Associations representing small businesses and traders strongly criticised the government's draft bill to combat tax evasion on Tuesday, telling a Parliamentary committee that the bill ignored the current state of the economy and essentially made it a criminal offence to fail in business.
"The bill spreads a bureaucratic spider's web that will act as the womb for a new class of graft, which will maximise the lack of options for thousands of businesses. No progress is made in the direction of speeding up the repayment of state sector debts to private individuals. The public sector will delay a year and a half, while anyone owing VAT will face the threat of imprisonment if they delay a month," stressed Dimitris Asimakopoulos, head of the small manufacturers and traders association GSEBEE.
Describing the difficult conditions that small and medium-sized businesses now had to contend with, Asimakopoulos said that a business owner faced between paying his staff and suppliers or paying his VAT would prefer to first pay off the former in order to keep his business going.
He welcomed a measure that would offset any taxes due to be paid against VAT rebates due but stressed that tax inspections should not delay longer than two months and their timing should not be at the discretionary power of tax officials.

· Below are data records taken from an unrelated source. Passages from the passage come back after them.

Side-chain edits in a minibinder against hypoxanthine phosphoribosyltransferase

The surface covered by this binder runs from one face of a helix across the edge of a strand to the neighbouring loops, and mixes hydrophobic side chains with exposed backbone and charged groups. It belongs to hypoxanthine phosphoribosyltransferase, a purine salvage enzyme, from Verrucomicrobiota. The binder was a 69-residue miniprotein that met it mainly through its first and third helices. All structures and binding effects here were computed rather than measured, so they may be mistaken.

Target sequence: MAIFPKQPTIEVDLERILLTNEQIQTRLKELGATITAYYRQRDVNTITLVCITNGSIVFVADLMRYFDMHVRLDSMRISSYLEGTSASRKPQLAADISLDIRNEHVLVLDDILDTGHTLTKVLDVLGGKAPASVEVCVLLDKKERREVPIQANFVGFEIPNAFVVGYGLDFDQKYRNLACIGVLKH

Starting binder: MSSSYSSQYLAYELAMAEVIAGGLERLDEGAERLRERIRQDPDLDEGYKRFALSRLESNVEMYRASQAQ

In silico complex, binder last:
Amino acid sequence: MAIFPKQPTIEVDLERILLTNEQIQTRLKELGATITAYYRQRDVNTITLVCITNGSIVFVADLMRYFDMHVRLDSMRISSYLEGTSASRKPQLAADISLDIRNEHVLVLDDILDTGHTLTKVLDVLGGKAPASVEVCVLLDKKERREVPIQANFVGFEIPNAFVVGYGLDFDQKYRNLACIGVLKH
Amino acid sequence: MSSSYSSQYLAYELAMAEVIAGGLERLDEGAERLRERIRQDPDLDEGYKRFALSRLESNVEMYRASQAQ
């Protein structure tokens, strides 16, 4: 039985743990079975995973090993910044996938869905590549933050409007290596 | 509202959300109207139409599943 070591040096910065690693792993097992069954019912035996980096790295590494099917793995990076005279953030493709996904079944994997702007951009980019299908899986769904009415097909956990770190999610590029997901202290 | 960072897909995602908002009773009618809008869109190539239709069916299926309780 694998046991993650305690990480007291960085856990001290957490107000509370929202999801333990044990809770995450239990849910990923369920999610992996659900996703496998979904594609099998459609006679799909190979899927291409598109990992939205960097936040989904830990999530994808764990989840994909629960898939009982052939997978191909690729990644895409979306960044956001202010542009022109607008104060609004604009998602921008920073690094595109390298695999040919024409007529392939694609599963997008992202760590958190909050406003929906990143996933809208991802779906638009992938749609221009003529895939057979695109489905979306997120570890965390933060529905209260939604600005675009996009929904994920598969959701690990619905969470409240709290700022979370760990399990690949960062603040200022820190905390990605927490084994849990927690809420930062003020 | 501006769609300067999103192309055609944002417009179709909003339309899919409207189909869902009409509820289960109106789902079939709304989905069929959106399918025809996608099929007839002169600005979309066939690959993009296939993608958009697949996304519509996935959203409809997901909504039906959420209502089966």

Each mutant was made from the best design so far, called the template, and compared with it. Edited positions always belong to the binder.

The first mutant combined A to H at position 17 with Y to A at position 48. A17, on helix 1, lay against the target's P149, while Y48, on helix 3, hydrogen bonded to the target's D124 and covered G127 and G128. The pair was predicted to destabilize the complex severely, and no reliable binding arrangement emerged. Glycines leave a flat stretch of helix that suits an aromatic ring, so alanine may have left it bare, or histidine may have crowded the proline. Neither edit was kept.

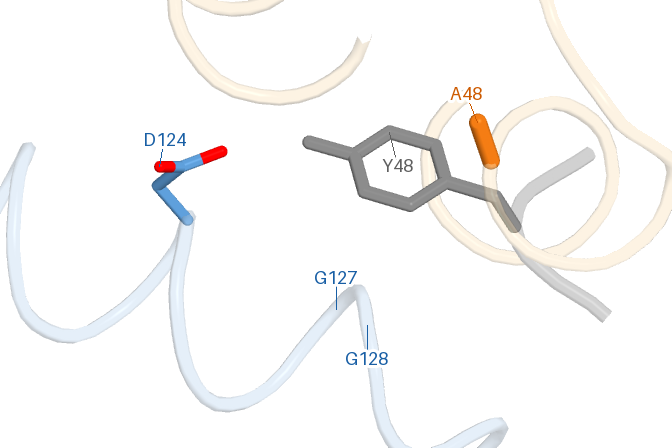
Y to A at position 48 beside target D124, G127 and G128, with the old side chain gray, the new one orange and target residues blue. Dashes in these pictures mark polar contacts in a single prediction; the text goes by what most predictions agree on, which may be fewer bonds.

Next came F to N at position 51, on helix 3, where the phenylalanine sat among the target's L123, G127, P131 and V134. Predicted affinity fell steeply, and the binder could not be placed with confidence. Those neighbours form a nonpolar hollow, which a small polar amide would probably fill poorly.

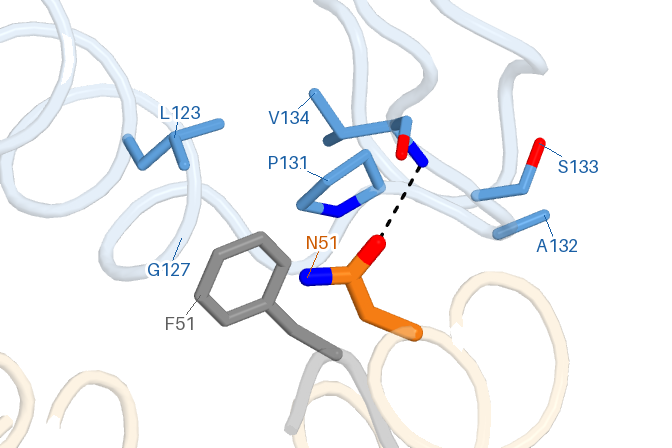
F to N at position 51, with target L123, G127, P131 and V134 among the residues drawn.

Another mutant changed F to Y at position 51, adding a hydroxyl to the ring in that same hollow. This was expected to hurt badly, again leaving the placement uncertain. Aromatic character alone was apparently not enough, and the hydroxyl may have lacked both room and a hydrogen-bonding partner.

According to the National Confederation of Greek Commerce (ESEE) president Vassilis Korkidis, the draft bill "was out of touch with reality" and putting business people in prison would not help to raise any more taxes. Part of the problem, he added, were the exceptionally high tax rates for businesses in Greece, which ranged from 58 percent for small businesses to 62 percent for large ones.
Other criticism against the bill came from tax officials, who objected to the introduction of a bonus for achieving targets and called for other incentives.
The draft bill now before the Parliamentary committee introduces much stiffer penalties that include imprisonment for those that conceal earnings or fail to pay taxes that are due. A tax-payer might go to prison for anything up to a year for failing to pay overdue taxes between 5,000-10,000 euros. Similarly, concealing between 15,000-150,000 euro in income carries a minimum prison sentence of one year, while for sums in excess of 150,000 euro the penalty can range from five to 20 years imprisonment.
The bill also changes the way that tax offences are treated in the legal process, with a public prosecutor now given powers to remand an offender in custody for up to one third of the time before the offence becomes statute-barred and, in serious cases, to bypass administrative courts and go straight to a criminal trial.